FLASH CRASH
A TRADING SAVANT, A GLOBAL MANHUNT, AND THE MOST MYSTERIOUS MARKET CRASH IN HISTORY
LIAM VAUGHAN
Wm Collins, 272pp, £20, ebook £9.99
From his bedroom in his parents’ modest house near Heathrow, Navinder Sarao, a 42-year-old stock trader, made tens of millions of dollars trading stocks – and was implicated in causing the ‘flash crash’ of 2010 when the US stock markets lost almost $1 trillion in value in a matter of minutes. He was, said Phillip Delves Broughton in the Telegraph, ‘the face of a revolution in stock trading’.
Liam Vaughan’s account of Sarao, his arrest in 2015 after a long international hunt and his part in the ‘flash crash’ was widely praised by reviewers. Many were impressed by how Vaughan teased out the many complicated moral questions around Sarao’s actions, and his interesting personality traits. Delves Broughton wrote: ‘He displayed a rare combination of high intelligence and extreme emotional control. “You’ve got to make your mind strong,” he told a friend. “Make your self-esteem high. Make yourself feel like you’re deserving of the money!”’
John Arlidge in the Sunday Times was impressed by the way Vaughan ‘makes you sympathise with a trader who on a good day clears £700,000 – almost 30 times more than the average Briton makes in a year. That’s because it turns out that Nav is not your typical vulgar show-me-themoney trader. Quite the opposite. He has no interest in getting filthy rich to lavish gifts on himself or others. ‘Material stuff is pointless,’ he says.

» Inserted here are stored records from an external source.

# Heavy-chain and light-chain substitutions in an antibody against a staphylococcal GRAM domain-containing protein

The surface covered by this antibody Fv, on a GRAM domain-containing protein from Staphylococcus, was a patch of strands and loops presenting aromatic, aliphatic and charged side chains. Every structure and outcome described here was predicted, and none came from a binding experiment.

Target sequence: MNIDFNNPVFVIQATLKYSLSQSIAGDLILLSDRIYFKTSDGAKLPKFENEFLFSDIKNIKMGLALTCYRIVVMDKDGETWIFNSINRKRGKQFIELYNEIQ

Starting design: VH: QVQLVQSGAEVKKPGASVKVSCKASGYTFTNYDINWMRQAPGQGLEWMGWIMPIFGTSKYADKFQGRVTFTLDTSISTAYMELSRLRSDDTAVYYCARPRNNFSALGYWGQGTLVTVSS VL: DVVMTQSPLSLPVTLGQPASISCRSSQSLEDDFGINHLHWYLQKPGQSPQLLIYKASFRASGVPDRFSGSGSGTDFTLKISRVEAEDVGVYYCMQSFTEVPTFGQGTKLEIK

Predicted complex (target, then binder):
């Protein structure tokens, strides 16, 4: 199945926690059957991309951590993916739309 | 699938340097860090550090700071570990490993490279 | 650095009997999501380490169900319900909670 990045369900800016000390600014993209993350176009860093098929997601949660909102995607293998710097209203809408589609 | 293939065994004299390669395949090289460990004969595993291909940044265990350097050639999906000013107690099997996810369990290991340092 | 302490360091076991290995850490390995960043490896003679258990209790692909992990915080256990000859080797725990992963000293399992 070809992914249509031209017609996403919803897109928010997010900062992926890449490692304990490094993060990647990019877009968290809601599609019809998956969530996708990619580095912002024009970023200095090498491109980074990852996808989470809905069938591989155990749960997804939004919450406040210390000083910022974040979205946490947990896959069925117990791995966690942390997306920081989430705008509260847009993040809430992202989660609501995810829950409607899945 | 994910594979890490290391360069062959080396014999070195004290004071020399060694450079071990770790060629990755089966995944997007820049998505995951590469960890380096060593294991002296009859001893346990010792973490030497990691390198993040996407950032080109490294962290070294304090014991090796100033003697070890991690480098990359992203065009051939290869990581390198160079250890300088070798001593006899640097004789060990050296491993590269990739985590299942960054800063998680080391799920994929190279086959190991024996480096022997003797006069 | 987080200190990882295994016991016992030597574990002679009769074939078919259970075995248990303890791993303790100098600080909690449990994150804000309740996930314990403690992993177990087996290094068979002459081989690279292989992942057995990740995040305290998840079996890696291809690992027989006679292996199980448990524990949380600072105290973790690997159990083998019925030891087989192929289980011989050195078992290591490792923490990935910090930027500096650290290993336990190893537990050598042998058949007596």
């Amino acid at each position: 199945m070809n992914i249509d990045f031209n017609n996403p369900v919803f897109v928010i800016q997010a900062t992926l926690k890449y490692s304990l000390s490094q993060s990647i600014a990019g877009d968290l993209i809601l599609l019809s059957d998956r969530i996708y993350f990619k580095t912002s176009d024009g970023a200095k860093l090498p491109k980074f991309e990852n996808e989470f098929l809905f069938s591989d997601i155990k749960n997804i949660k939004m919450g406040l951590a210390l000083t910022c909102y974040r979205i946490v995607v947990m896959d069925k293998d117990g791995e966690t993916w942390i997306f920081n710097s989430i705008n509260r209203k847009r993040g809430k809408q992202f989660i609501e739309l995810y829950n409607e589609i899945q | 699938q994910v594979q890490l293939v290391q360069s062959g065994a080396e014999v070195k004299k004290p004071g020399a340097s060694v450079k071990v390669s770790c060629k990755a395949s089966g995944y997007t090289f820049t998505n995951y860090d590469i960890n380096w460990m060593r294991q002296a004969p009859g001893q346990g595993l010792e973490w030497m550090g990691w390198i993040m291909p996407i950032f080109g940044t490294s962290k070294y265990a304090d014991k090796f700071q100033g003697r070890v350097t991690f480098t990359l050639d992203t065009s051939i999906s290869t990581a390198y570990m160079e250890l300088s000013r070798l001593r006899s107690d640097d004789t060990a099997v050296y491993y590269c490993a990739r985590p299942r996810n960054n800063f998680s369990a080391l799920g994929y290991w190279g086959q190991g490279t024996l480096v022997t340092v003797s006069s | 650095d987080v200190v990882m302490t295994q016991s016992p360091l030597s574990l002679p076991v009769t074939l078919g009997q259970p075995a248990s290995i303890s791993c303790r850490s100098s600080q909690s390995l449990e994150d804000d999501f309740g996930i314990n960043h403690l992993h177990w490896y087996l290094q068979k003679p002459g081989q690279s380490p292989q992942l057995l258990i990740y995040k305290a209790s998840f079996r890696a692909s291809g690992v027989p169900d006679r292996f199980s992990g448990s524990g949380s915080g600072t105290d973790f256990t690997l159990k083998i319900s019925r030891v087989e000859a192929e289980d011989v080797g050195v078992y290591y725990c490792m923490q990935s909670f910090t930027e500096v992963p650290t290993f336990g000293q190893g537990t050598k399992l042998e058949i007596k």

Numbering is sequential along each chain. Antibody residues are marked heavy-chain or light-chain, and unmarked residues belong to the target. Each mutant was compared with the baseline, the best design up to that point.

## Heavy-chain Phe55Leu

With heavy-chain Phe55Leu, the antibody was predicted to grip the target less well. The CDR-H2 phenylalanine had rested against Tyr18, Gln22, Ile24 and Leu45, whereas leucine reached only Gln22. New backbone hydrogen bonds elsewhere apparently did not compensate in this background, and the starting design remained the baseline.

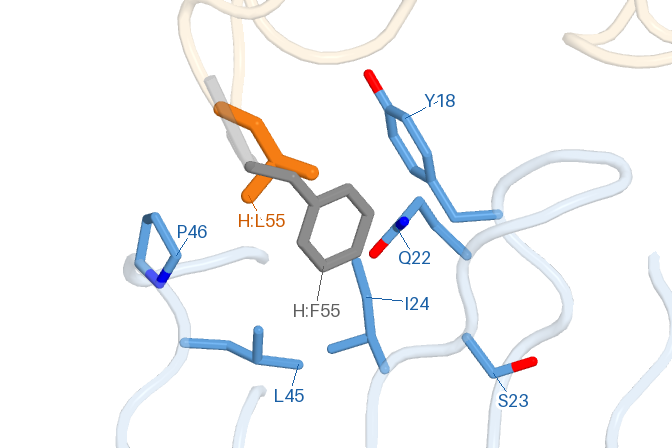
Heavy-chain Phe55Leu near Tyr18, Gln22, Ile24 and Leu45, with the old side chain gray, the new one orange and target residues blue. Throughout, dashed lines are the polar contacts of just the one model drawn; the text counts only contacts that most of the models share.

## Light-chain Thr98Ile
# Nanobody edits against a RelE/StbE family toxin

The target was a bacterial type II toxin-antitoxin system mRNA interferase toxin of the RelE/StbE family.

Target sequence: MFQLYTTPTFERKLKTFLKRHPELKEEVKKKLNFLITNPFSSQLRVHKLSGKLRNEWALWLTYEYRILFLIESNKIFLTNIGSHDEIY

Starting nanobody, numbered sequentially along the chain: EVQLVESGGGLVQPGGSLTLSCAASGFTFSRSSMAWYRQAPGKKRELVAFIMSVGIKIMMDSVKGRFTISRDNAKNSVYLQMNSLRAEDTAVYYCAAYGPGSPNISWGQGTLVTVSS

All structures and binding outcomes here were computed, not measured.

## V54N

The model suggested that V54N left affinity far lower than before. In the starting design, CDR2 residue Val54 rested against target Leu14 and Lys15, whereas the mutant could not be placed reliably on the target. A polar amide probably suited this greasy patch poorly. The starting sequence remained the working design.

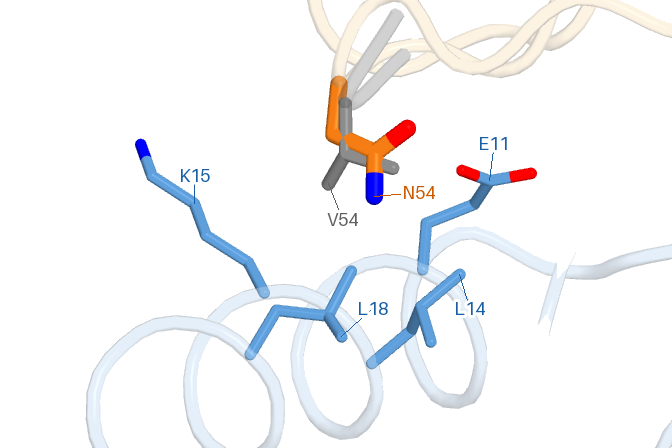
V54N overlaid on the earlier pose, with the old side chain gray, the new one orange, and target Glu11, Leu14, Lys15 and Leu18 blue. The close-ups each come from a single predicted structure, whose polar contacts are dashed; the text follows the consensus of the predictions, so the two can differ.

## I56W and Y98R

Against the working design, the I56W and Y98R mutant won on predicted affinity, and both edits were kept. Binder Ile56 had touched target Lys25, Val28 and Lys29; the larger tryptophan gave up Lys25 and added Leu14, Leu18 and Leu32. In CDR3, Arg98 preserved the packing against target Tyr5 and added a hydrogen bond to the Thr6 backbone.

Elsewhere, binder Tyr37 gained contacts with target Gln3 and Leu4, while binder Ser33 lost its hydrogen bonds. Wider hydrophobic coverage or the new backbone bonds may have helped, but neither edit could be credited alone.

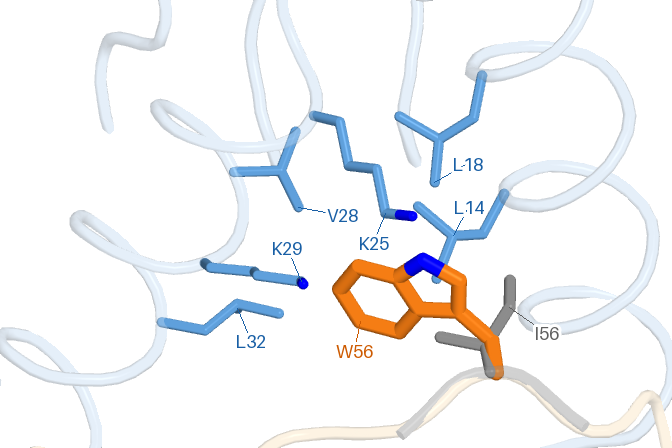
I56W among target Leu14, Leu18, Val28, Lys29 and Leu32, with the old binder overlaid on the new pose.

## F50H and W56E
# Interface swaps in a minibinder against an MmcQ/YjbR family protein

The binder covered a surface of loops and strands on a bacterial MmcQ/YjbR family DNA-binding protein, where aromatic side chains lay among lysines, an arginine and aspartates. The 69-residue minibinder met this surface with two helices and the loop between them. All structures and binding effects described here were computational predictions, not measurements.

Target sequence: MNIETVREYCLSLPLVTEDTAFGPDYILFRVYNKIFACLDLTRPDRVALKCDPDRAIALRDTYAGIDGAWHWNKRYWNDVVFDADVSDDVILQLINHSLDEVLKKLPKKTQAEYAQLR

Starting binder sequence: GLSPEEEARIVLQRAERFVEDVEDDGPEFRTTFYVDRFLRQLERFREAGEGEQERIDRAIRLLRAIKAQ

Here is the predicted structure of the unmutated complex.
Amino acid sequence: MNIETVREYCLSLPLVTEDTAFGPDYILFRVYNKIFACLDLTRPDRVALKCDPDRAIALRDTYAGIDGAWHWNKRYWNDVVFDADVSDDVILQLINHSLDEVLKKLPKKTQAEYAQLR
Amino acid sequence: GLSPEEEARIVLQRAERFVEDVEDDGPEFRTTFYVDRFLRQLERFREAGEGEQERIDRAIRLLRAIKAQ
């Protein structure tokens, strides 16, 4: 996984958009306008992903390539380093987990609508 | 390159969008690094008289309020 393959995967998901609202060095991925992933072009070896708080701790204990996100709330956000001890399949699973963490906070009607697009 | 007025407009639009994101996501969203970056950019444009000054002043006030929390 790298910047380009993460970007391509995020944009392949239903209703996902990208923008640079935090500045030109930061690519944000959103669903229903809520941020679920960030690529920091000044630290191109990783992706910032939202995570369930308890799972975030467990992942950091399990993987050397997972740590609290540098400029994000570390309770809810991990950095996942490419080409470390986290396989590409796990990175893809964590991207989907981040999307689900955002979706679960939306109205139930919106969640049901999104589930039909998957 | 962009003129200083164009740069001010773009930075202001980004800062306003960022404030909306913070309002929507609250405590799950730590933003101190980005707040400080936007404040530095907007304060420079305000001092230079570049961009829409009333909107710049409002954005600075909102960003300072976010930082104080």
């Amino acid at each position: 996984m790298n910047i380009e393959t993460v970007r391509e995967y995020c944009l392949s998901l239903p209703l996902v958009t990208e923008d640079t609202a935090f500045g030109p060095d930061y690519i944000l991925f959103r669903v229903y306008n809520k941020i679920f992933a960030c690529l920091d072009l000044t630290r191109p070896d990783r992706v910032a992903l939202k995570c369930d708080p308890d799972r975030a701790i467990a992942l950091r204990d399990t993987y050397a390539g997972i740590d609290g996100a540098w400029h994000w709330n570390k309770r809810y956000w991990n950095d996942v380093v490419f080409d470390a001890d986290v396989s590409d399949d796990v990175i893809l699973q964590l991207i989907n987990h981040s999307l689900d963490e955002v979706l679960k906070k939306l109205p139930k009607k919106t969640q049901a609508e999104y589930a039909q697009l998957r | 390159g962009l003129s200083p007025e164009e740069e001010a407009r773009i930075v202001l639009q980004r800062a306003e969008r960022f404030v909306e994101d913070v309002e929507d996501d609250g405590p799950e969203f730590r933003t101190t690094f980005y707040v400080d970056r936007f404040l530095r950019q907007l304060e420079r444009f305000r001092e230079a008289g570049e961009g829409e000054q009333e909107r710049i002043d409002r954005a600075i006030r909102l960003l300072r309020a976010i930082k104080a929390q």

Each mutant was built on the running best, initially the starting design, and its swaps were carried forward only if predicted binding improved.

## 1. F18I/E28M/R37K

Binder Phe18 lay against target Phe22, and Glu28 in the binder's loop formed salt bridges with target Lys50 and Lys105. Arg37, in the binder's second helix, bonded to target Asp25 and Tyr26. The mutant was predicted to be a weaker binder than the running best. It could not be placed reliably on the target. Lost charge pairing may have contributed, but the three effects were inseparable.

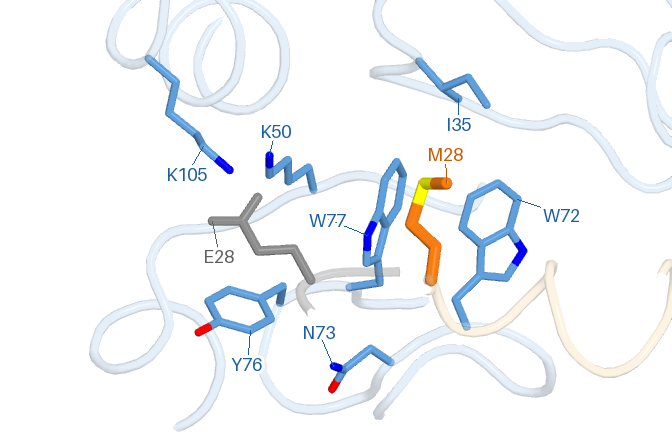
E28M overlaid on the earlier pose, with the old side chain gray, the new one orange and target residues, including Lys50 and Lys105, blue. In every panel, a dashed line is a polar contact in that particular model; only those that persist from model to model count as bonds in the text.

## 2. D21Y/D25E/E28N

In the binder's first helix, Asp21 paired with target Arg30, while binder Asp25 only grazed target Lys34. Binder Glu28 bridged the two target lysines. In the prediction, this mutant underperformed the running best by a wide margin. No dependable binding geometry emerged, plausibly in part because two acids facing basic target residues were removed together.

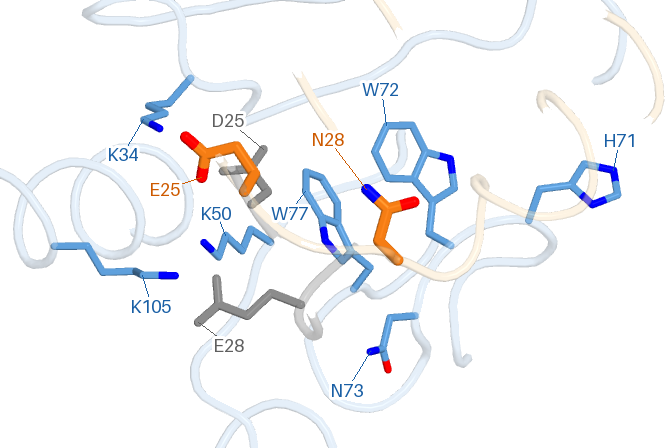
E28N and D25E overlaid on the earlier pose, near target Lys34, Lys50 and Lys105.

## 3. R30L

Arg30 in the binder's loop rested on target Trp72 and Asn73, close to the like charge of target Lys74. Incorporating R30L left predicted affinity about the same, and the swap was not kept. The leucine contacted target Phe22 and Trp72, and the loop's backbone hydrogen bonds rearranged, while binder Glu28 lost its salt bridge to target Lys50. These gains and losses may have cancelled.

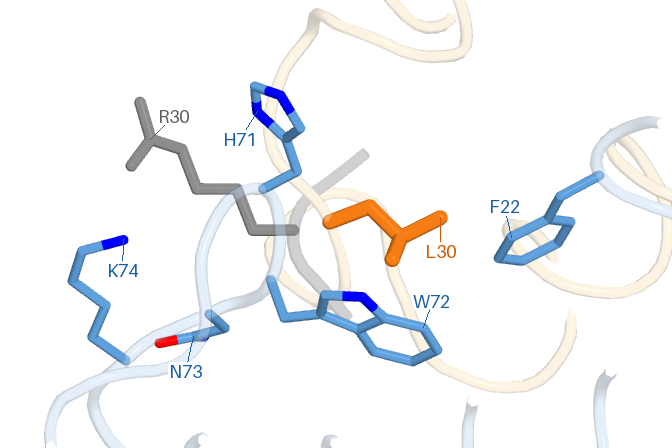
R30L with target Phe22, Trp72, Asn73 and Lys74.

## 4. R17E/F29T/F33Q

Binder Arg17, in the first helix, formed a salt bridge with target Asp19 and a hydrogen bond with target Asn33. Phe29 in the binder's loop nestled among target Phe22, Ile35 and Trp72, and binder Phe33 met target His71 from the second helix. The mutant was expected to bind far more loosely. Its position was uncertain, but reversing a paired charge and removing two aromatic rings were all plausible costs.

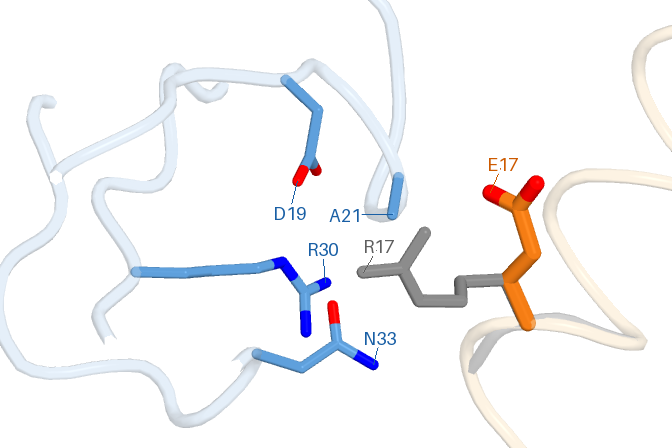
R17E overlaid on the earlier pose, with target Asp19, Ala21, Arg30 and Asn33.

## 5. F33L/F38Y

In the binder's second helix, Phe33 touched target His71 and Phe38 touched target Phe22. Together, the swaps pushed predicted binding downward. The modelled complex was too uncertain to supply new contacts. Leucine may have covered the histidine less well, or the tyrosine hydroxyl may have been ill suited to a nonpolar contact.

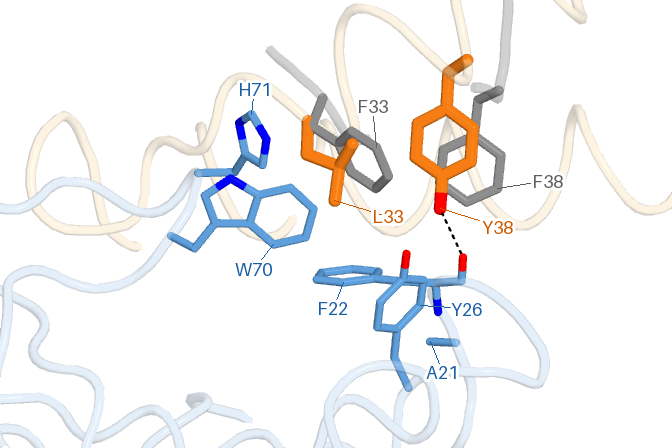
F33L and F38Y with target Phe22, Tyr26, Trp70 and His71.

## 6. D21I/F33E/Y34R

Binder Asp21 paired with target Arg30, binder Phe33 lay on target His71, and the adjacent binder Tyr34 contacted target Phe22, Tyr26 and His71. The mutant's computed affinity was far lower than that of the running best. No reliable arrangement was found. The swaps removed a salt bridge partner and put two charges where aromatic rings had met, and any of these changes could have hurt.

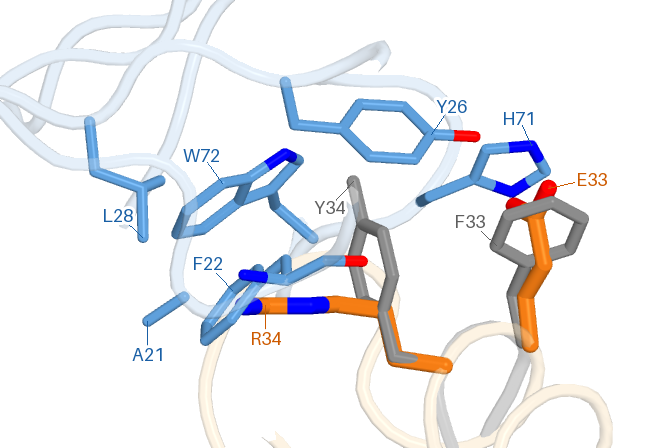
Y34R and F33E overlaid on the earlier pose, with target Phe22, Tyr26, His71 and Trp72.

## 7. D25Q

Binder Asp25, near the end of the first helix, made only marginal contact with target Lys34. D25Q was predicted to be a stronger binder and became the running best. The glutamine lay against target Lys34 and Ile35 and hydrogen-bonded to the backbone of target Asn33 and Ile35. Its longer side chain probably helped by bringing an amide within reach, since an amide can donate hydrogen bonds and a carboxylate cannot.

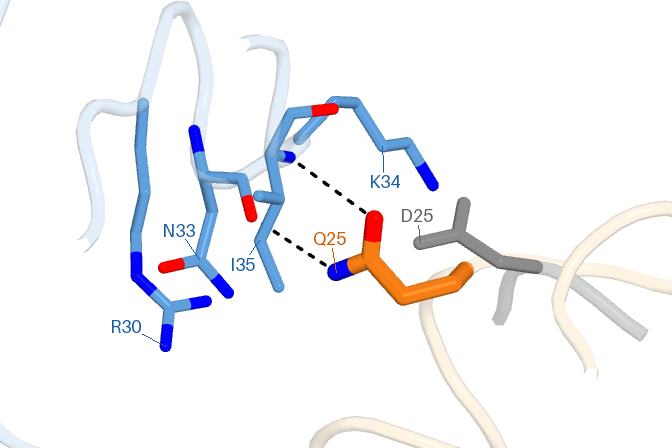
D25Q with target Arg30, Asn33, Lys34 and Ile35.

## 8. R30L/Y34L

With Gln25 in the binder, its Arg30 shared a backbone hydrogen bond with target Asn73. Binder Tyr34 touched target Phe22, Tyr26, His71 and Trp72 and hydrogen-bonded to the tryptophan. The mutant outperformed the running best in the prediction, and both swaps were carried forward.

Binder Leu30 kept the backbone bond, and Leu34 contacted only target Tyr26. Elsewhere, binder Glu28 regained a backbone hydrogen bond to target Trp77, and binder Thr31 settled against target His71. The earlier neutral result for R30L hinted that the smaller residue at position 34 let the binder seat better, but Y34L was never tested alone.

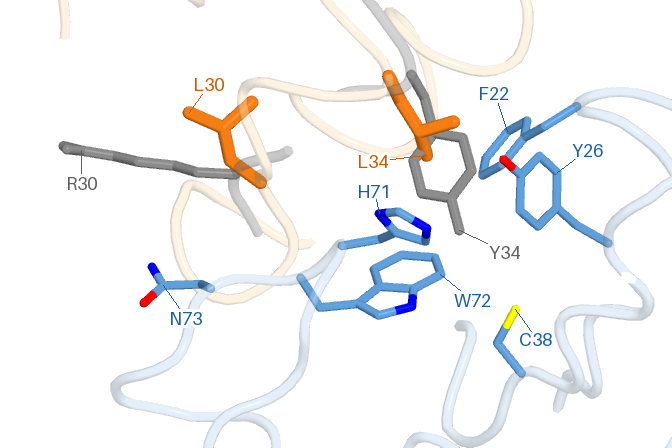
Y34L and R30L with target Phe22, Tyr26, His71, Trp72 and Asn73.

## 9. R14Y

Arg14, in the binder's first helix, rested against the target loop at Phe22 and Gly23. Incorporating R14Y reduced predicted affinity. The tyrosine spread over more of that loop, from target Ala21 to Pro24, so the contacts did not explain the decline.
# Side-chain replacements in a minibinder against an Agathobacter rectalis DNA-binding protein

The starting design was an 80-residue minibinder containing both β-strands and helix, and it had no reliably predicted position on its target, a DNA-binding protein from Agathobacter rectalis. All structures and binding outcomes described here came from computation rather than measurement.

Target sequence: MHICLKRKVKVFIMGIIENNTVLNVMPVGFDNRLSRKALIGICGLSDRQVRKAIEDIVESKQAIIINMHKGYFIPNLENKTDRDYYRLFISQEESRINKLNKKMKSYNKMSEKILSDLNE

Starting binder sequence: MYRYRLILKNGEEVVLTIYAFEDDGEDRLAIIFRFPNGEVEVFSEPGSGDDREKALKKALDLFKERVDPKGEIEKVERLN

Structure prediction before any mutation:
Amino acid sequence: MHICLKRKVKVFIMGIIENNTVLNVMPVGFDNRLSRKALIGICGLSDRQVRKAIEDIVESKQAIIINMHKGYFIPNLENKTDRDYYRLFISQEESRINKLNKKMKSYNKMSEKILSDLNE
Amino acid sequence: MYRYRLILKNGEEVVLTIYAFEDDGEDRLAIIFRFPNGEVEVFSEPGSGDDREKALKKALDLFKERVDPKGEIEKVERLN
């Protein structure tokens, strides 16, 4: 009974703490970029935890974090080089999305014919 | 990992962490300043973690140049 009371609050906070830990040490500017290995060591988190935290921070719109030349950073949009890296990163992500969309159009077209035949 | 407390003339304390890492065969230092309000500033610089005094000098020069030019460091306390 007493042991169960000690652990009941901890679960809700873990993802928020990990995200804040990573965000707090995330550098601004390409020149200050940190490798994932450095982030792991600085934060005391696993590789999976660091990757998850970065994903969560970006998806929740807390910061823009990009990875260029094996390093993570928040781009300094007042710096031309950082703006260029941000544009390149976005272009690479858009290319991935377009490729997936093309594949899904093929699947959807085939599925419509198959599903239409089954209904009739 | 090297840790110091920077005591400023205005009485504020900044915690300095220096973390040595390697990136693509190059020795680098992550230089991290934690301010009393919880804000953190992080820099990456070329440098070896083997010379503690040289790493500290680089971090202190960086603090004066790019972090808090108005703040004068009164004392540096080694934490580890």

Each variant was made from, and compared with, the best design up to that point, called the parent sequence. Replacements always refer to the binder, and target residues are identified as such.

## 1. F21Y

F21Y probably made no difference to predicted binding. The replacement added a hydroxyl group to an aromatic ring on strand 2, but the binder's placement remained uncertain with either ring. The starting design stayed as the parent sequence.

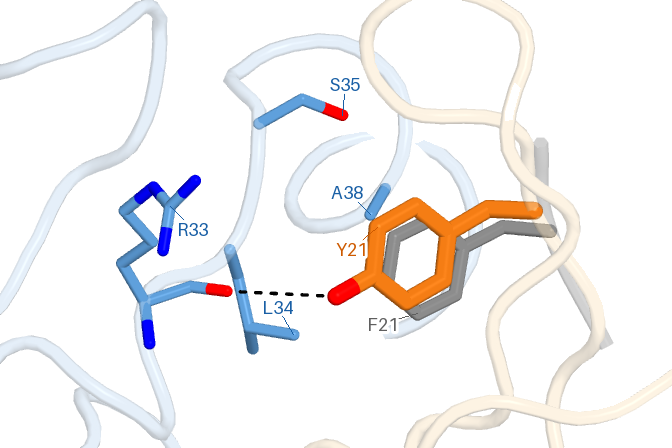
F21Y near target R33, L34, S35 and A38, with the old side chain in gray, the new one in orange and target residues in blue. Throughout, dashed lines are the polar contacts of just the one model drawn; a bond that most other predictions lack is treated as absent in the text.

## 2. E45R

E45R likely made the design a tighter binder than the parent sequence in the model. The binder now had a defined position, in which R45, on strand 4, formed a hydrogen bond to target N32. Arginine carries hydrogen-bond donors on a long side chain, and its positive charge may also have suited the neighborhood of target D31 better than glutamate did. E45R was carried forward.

In the Spectator, Jay Elwes was also gripped by ‘an extremely well-researched and clearly written book which is also a reminder of the sheer oddity of the world of cuttingedge finance’. Sarao ‘disrupted some of the biggest, wealthiest and best politically connected financiers in the world, some of whom he regarded as cheats’. Elwes concluded that the reader couldn’t help but end up with some admiration for how Sarao ‘out-cheated the cheats’.